§ **WORK INSTRUCTION**: Return an exact copy of the entries, skipping any picture you find.

==== RECORDS FOR THIS EXERCISE

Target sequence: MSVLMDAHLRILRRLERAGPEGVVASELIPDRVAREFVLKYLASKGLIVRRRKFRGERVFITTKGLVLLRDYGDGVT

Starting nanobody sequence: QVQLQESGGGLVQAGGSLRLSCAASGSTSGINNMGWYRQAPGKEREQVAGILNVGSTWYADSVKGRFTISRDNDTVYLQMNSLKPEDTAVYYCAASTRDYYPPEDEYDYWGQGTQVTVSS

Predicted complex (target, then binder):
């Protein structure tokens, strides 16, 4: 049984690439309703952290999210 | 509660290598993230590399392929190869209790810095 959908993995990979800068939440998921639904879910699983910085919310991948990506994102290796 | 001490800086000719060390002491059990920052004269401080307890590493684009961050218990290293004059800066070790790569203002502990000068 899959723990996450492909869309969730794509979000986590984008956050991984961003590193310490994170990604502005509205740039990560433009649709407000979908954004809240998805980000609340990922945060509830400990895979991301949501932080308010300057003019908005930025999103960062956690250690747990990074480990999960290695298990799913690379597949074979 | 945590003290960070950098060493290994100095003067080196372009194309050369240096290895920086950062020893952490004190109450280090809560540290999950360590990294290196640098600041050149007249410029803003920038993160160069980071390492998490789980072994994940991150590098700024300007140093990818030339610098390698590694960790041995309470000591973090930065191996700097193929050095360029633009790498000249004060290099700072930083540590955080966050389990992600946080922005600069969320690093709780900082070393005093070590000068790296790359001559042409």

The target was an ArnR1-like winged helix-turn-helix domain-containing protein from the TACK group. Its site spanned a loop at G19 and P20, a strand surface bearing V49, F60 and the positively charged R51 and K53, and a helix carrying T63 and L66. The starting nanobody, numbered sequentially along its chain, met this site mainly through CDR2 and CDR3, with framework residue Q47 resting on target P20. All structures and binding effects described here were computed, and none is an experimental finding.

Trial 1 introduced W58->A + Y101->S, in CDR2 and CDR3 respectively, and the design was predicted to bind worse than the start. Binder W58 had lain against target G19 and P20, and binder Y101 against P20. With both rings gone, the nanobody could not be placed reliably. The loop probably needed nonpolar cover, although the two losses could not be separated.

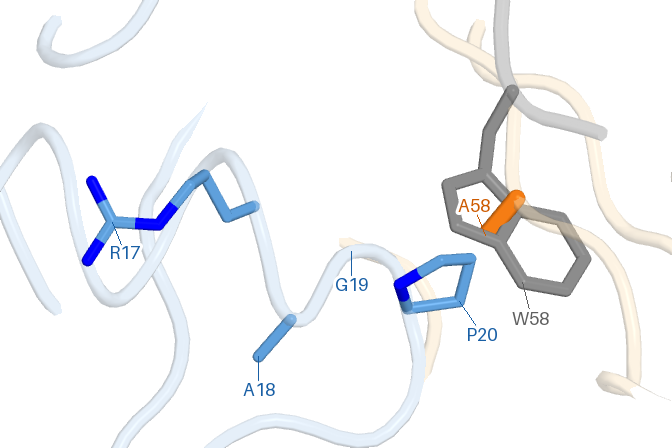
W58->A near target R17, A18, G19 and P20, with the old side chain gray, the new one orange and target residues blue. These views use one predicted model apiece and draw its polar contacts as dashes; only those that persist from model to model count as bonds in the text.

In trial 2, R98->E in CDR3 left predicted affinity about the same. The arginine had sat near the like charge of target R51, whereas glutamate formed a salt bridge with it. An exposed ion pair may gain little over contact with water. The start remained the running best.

========

§ **EXERCISE ANSWER**:
Target sequence: MSVLMDAHLRILRRLERAGPEGVVASELIPDRVAREFVLKYLASKGLIVRRRKFRGERVFITTKGLVLLRDYGDGVT

Starting nanobody sequence: QVQLQESGGGLVQAGGSLRLSCAASGSTSGINNMGWYRQAPGKEREQVAGILNVGSTWYADSVKGRFTISRDNDTVYLQMNSLKPEDTAVYYCAASTRDYYPPEDEYDYWGQGTQVTVSS

Predicted complex (target, then binder):
């Protein structure tokens, strides 16, 4: 049984690439309703952290999210 | 509660290598993230590399392929190869209790810095 959908993995990979800068939440998921639904879910699983910085919310991948990506994102290796 | 001490800086000719060390002491059990920052004269401080307890590493684009961050218990290293004059800066070790790569203002502990000068 899959723990996450492909869309969730794509979000986590984008956050991984961003590193310490994170990604502005509205740039990560433009649709407000979908954004809240998805980000609340990922945060509830400990895979991301949501932080308010300057003019908005930025999103960062956690250690747990990074480990999960290695298990799913690379597949074979 | 945590003290960070950098060493290994100095003067080196372009194309050369240096290895920086950062020893952490004190109450280090809560540290999950360590990294290196640098600041050149007249410029803003920038993160160069980071390492998490789980072994994940991150590098700024300007140093990818030339610098390698590694960790041995309470000591973090930065191996700097193929050095360029633009790498000249004060290099700072930083540590955080966050389990992600946080922005600069969320690093709780900082070393005093070590000068790296790359001559042409």

The target was an ArnR1-like winged helix-turn-helix domain-containing protein from the TACK group. Its site spanned a loop at G19 and P20, a strand surface bearing V49, F60 and the positively charged R51 and K53, and a helix carrying T63 and L66. The starting nanobody, numbered sequentially along its chain, met this site mainly through CDR2 and CDR3, with framework residue Q47 resting on target P20. All structures and binding effects described here were computed, and none is an experimental finding.

Trial 1 introduced W58->A + Y101->S, in CDR2 and CDR3 respectively, and the design was predicted to bind worse than the start. Binder W58 had lain against target G19 and P20, and binder Y101 against P20. With both rings gone, the nanobody could not be placed reliably. The loop probably needed nonpolar cover, although the two losses could not be separated.

W58->A near target R17, A18, G19 and P20, with the old side chain gray, the new one orange and target residues blue. These views use one predicted model apiece and draw its polar contacts as dashes; only those that persist from model to model count as bonds in the text.

In trial 2, R98->E in CDR3 left predicted affinity about the same. The arginine had sat near the like charge of target R51, whereas glutamate formed a salt bridge with it. An exposed ion pair may gain little over contact with water. The start remained the running best.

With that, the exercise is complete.